Activity |
In the listing below, the line containing "structure tokens, strides" marks the end; copy exactly every line from the first through that one.

-------- Extracted material

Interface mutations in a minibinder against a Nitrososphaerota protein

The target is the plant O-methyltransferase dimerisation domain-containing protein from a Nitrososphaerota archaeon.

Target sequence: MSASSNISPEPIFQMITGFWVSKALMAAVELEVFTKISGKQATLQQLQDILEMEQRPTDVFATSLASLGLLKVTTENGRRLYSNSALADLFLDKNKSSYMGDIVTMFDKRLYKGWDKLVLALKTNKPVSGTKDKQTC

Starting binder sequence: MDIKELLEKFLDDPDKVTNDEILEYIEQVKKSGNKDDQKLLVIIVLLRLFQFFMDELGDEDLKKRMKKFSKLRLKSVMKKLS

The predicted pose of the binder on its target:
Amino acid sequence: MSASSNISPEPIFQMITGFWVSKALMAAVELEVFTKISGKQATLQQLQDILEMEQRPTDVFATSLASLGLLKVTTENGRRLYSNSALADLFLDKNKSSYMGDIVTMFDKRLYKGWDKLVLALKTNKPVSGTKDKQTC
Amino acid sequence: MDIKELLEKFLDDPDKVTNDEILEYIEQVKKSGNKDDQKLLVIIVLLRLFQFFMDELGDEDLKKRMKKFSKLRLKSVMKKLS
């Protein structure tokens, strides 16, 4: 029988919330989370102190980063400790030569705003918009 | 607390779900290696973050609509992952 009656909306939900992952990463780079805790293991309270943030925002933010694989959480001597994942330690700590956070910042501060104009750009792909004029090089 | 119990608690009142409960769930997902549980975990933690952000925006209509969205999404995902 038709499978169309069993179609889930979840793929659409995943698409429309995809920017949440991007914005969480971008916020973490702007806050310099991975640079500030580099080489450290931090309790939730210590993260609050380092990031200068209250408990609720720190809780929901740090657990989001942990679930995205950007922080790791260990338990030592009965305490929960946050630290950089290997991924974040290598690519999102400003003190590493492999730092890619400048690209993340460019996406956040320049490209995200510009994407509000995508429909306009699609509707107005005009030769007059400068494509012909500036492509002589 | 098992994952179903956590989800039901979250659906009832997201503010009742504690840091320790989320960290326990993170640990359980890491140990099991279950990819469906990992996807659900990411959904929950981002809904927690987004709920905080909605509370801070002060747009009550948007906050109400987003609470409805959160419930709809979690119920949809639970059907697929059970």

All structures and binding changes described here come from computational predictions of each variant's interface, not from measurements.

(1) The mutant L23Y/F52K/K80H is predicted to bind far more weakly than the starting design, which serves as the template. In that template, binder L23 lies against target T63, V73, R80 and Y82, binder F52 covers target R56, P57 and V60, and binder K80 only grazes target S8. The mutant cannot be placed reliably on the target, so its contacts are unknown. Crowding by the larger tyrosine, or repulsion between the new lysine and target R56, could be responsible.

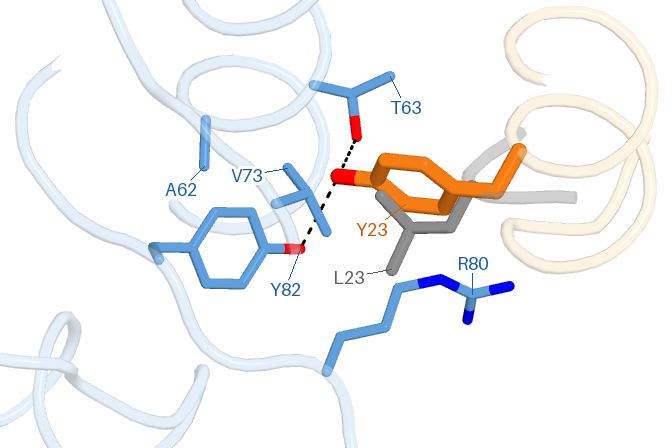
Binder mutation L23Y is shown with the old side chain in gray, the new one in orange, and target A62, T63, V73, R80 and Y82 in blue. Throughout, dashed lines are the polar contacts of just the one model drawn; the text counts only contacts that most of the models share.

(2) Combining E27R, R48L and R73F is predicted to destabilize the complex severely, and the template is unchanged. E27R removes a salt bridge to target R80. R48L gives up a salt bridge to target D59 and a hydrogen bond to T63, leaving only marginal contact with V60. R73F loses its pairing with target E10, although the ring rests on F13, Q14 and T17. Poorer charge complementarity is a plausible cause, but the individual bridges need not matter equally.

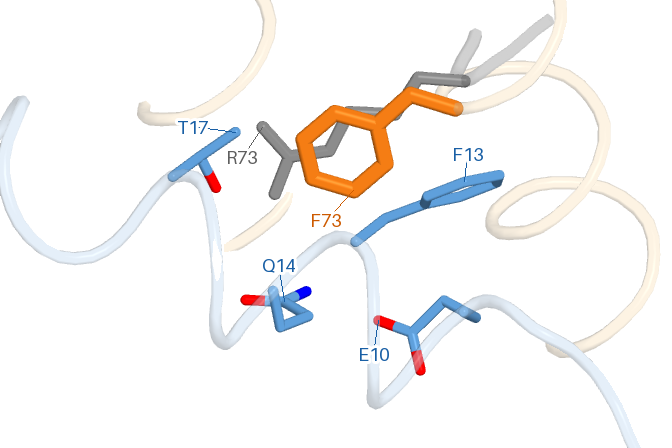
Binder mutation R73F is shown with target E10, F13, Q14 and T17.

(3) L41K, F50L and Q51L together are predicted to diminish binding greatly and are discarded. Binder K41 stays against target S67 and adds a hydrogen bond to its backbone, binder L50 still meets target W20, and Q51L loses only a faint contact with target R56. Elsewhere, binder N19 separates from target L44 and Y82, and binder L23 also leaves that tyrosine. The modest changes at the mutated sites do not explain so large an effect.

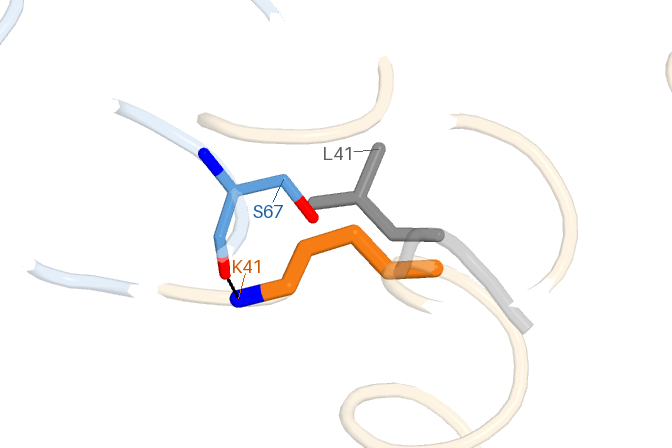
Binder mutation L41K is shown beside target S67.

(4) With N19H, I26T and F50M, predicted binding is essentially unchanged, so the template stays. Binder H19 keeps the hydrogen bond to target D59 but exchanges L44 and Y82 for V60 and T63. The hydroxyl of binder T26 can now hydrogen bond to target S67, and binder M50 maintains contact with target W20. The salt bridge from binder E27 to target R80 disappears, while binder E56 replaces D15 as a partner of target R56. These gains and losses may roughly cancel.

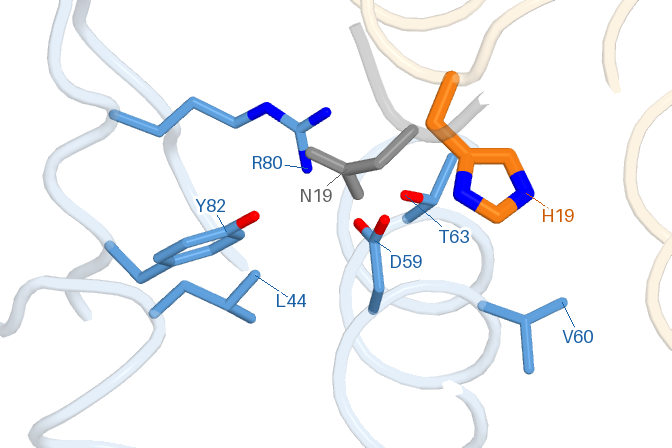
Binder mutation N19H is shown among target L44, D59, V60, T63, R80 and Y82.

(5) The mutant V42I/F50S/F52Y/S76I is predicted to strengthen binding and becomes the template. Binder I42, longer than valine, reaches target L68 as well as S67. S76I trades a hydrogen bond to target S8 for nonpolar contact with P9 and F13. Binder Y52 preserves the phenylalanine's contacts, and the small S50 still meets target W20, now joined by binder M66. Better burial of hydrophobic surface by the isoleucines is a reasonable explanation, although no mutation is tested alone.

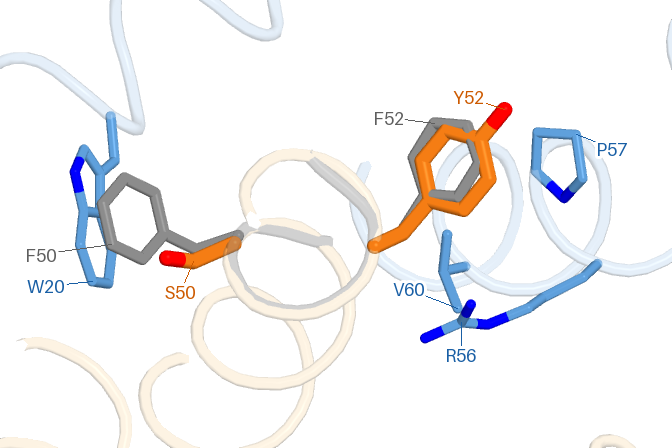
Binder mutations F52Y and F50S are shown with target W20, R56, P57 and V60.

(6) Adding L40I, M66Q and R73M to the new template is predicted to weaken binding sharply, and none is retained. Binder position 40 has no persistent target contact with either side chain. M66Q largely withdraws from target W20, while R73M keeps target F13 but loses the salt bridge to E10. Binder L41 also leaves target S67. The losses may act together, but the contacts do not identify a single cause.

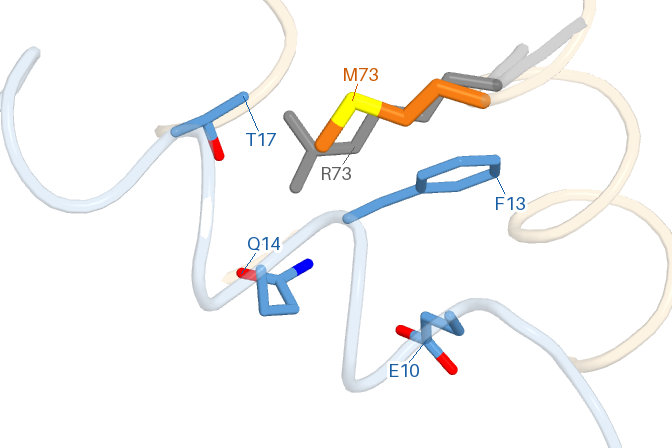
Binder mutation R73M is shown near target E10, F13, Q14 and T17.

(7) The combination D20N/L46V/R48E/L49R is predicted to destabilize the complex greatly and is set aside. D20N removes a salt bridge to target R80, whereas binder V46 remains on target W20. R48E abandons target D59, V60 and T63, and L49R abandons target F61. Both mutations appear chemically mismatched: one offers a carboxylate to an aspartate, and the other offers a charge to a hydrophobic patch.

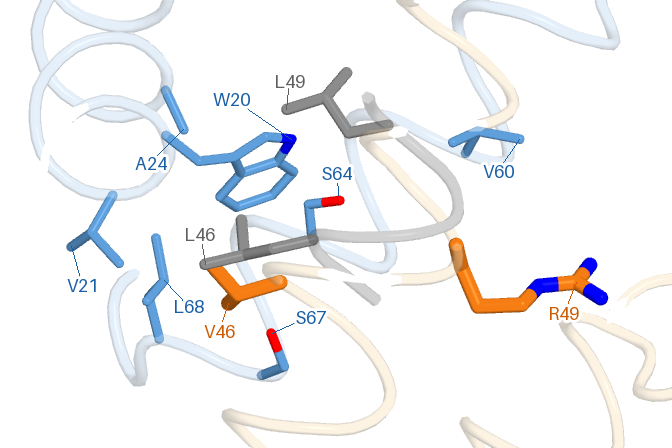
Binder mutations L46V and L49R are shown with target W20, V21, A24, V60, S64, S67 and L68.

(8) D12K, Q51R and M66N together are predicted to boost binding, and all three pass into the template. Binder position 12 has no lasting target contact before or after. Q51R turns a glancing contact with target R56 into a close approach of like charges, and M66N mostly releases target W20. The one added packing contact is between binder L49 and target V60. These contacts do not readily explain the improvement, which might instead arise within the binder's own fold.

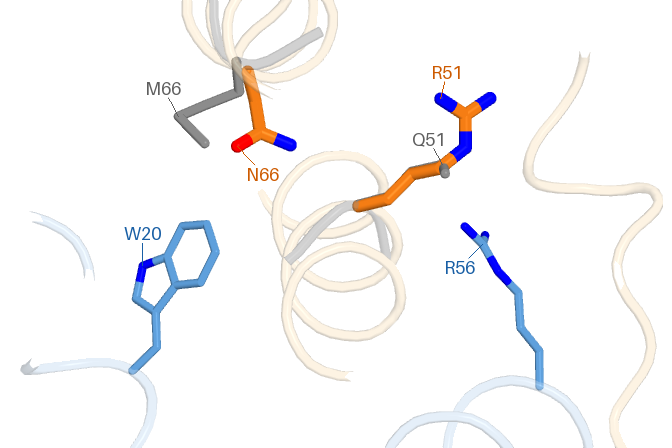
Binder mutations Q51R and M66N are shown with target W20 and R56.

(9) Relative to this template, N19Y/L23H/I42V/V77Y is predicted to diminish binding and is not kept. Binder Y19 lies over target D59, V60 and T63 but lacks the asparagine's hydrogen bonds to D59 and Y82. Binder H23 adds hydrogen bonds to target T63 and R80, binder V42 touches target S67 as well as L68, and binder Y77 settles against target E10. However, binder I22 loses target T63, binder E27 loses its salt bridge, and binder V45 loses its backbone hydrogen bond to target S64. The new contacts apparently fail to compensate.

----------------

The answer |
Interface mutations in a minibinder against a Nitrososphaerota protein

The target is the plant O-methyltransferase dimerisation domain-containing protein from a Nitrososphaerota archaeon.

Target sequence: MSASSNISPEPIFQMITGFWVSKALMAAVELEVFTKISGKQATLQQLQDILEMEQRPTDVFATSLASLGLLKVTTENGRRLYSNSALADLFLDKNKSSYMGDIVTMFDKRLYKGWDKLVLALKTNKPVSGTKDKQTC

Starting binder sequence: MDIKELLEKFLDDPDKVTNDEILEYIEQVKKSGNKDDQKLLVIIVLLRLFQFFMDELGDEDLKKRMKKFSKLRLKSVMKKLS

The predicted pose of the binder on its target:
Amino acid sequence: MSASSNISPEPIFQMITGFWVSKALMAAVELEVFTKISGKQATLQQLQDILEMEQRPTDVFATSLASLGLLKVTTENGRRLYSNSALADLFLDKNKSSYMGDIVTMFDKRLYKGWDKLVLALKTNKPVSGTKDKQTC
Amino acid sequence: MDIKELLEKFLDDPDKVTNDEILEYIEQVKKSGNKDDQKLLVIIVLLRLFQFFMDELGDEDLKKRMKKFSKLRLKSVMKKLS
């Protein structure tokens, strides 16, 4: 029988919330989370102190980063400790030569705003918009 | 607390779900290696973050609509992952 009656909306939900992952990463780079805790293991309270943030925002933010694989959480001597994942330690700590956070910042501060104009750009792909004029090089 | 119990608690009142409960769930997902549980975990933690952000925006209509969205999404995902 038709499978169309069993179609889930979840793929659409995943698409429309995809920017949440991007914005969480971008916020973490702007806050310099991975640079500030580099080489450290931090309790939730210590993260609050380092990031200068209250408990609720720190809780929901740090657990989001942990679930995205950007922080790791260990338990030592009965305490929960946050630290950089290997991924974040290598690519999102400003003190590493492999730092890619400048690209993340460019996406956040320049490209995200510009994407509000995508429909306009699609509707107005005009030769007059400068494509012909500036492509002589 | 098992994952179903956590989800039901979250659906009832997201503010009742504690840091320790989320960290326990993170640990359980890491140990099991279950990819469906990992996807659900990411959904929950981002809904927690987004709920905080909605509370801070002060747009009550948007906050109400987003609470409805959160419930709809979690119920949809639970059907697929059970």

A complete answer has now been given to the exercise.